Pharmacokinetics. At parenteral administration the volume of distribution reaches 5,3 l/kg.

Indications to use:

- acute and chronic insufficiency of cerebral circulation;

- for decrease in mental and neurologic symptoms of cerebral insufficiency (memory disturbance, dizziness, the main pain, disturbances of the movement);

- at atherosclerotic and angiospastichny changes of mesh and vascular covers of an eye, at degenerative changes of a macula lutea, at secondary glaucoma, with partial fibrinferments of vessels;

- at decrease in hearing of a vascular or toxic origin, Menyer's disease, a sonitus.

Route of administration and doses:

Bravinton solution to infusions of 0,5% is applied only in slow drop infusion.
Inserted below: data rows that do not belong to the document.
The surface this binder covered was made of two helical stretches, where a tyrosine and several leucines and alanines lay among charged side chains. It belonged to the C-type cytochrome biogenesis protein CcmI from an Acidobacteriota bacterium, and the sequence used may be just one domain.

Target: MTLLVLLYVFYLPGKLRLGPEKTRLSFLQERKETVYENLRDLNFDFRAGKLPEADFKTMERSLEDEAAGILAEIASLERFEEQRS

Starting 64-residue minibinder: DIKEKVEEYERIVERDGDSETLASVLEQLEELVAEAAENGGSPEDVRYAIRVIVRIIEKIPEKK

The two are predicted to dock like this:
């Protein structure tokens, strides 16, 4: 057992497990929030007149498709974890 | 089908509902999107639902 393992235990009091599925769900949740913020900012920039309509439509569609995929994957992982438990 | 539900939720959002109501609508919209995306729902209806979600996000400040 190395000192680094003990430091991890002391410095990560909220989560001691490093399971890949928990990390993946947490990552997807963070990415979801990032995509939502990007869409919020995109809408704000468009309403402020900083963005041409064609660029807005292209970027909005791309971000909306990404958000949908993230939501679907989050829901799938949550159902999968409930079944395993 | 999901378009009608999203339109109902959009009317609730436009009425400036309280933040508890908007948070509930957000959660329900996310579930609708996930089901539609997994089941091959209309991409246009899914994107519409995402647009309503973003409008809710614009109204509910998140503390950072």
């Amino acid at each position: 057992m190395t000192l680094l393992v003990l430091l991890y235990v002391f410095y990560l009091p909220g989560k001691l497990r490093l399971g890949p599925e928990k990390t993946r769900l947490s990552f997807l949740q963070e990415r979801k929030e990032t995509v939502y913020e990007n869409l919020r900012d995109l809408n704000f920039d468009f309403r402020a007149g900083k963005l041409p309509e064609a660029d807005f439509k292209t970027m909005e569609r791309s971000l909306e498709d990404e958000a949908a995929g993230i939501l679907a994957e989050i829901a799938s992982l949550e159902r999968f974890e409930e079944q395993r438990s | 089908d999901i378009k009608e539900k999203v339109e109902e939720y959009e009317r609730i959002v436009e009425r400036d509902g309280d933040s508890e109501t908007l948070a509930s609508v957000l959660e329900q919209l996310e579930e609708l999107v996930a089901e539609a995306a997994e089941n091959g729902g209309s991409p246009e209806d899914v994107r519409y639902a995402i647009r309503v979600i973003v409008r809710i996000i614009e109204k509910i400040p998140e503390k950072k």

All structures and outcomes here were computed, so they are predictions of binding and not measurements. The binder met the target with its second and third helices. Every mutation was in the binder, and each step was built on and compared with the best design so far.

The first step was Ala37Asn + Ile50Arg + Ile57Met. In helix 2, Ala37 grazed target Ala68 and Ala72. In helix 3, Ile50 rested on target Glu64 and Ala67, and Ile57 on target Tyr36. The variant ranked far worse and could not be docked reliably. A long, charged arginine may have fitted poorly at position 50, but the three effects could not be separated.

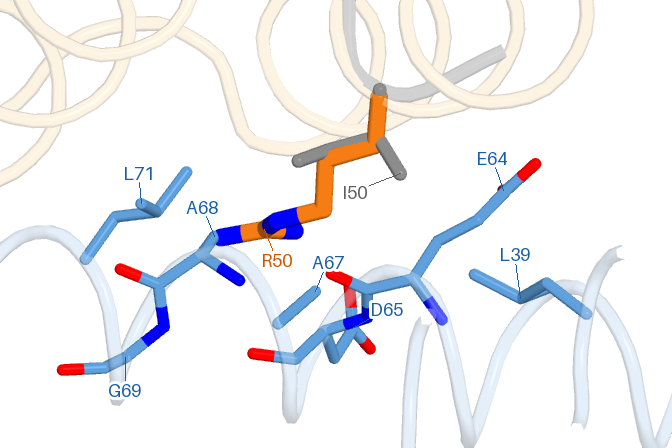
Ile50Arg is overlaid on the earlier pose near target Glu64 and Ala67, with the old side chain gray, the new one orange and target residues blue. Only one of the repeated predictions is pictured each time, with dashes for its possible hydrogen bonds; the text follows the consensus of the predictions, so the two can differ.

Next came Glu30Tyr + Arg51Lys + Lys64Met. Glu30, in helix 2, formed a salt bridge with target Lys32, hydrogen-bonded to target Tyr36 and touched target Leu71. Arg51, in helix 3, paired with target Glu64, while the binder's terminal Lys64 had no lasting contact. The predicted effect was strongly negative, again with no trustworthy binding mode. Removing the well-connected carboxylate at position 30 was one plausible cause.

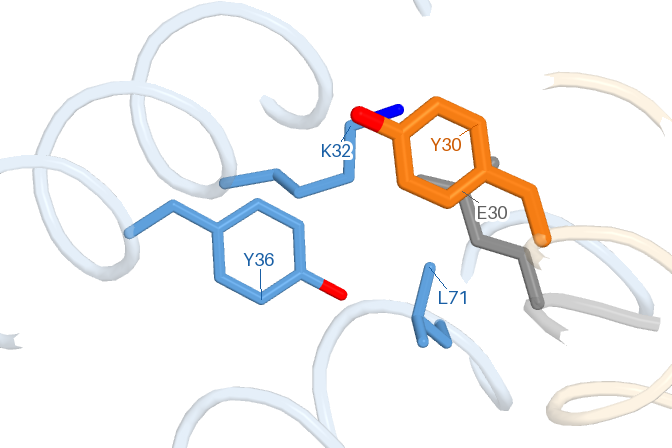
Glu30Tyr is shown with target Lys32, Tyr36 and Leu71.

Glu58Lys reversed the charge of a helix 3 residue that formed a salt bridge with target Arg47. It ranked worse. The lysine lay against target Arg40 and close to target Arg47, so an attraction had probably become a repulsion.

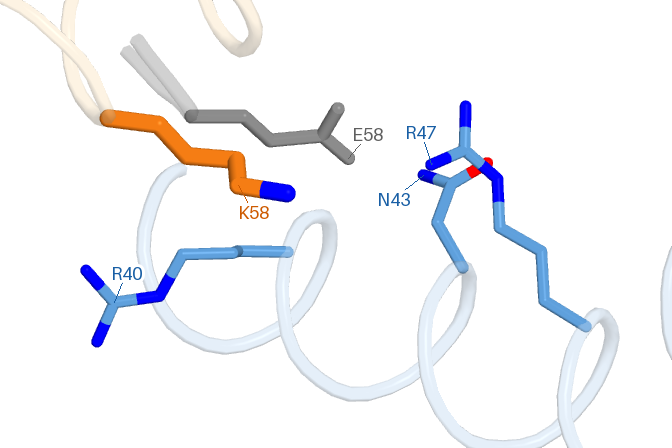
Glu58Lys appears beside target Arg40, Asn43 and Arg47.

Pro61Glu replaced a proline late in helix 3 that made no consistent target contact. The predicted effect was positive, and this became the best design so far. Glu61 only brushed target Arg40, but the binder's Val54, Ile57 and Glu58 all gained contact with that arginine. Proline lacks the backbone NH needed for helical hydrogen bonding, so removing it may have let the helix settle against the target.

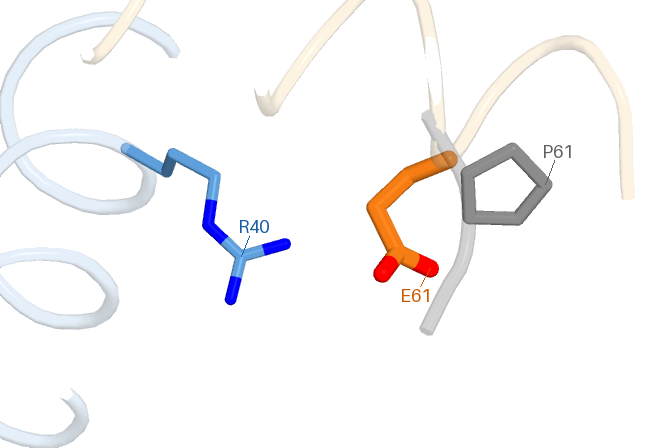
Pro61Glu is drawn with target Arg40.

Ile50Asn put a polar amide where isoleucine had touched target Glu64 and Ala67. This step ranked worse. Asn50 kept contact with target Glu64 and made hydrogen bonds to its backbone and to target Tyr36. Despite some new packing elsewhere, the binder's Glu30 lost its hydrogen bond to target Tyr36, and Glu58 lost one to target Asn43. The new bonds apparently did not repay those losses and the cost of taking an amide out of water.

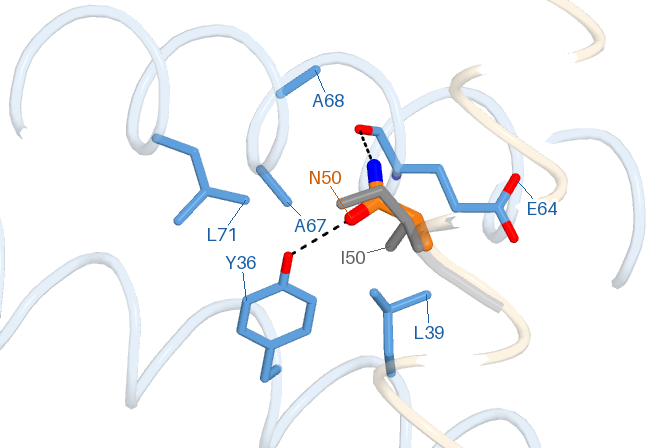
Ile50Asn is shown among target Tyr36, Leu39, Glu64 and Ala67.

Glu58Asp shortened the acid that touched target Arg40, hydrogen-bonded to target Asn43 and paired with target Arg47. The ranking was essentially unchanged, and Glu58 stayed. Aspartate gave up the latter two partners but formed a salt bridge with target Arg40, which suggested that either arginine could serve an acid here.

An initial daily dose for adults - 20 mg (contents of 2 ampoules are dissolved in 500-1000 ml of infusion solution). Further the daily dose makes 30 mg (contents of 3 ampoules in 500-1000 ml of infusion solution). If necessary and satisfactory portability of drug the daily dose at careful increase entered intravenously for the tenth day can reach 1 mg/kg of body weight.

Treatment is continued by 10-14 days, gradually reducing a dose before drug withdrawal. After improvement of a clinical picture pass to administration of drug inside (tablets).

Features of use:

At a hemorrhagic cerebral stroke parenteral use of drug is possible only after disappearance of acute manifestations (in 5-7 days).

Side effects:

Perhaps insignificant lowering of arterial pressure, tachycardia, seldom premature ventricular contraction.

Interaction with other medicines:

The increased risk of bleedings against the background of parenteral administration of heparin.

Contraindications:

Heavy course of coronary heart disease, arrhythmia, periods of pregnancy and feeding by a breast.

Overdose:

In case of overdose (a lowering of arterial pressure, disturbance of a rhythm) of treatment symptomatic.

Storage conditions:

Drug should be kept in dry, protected from light and the place, unavailable to children, at the room temperature. A period of storage - 2 years.

Issue conditions:

According to the recipe

Packaging:

In ampoules on 2 ml, in a blister strip packaging of 5 ampoules, in a cardboard pack 2 packagings.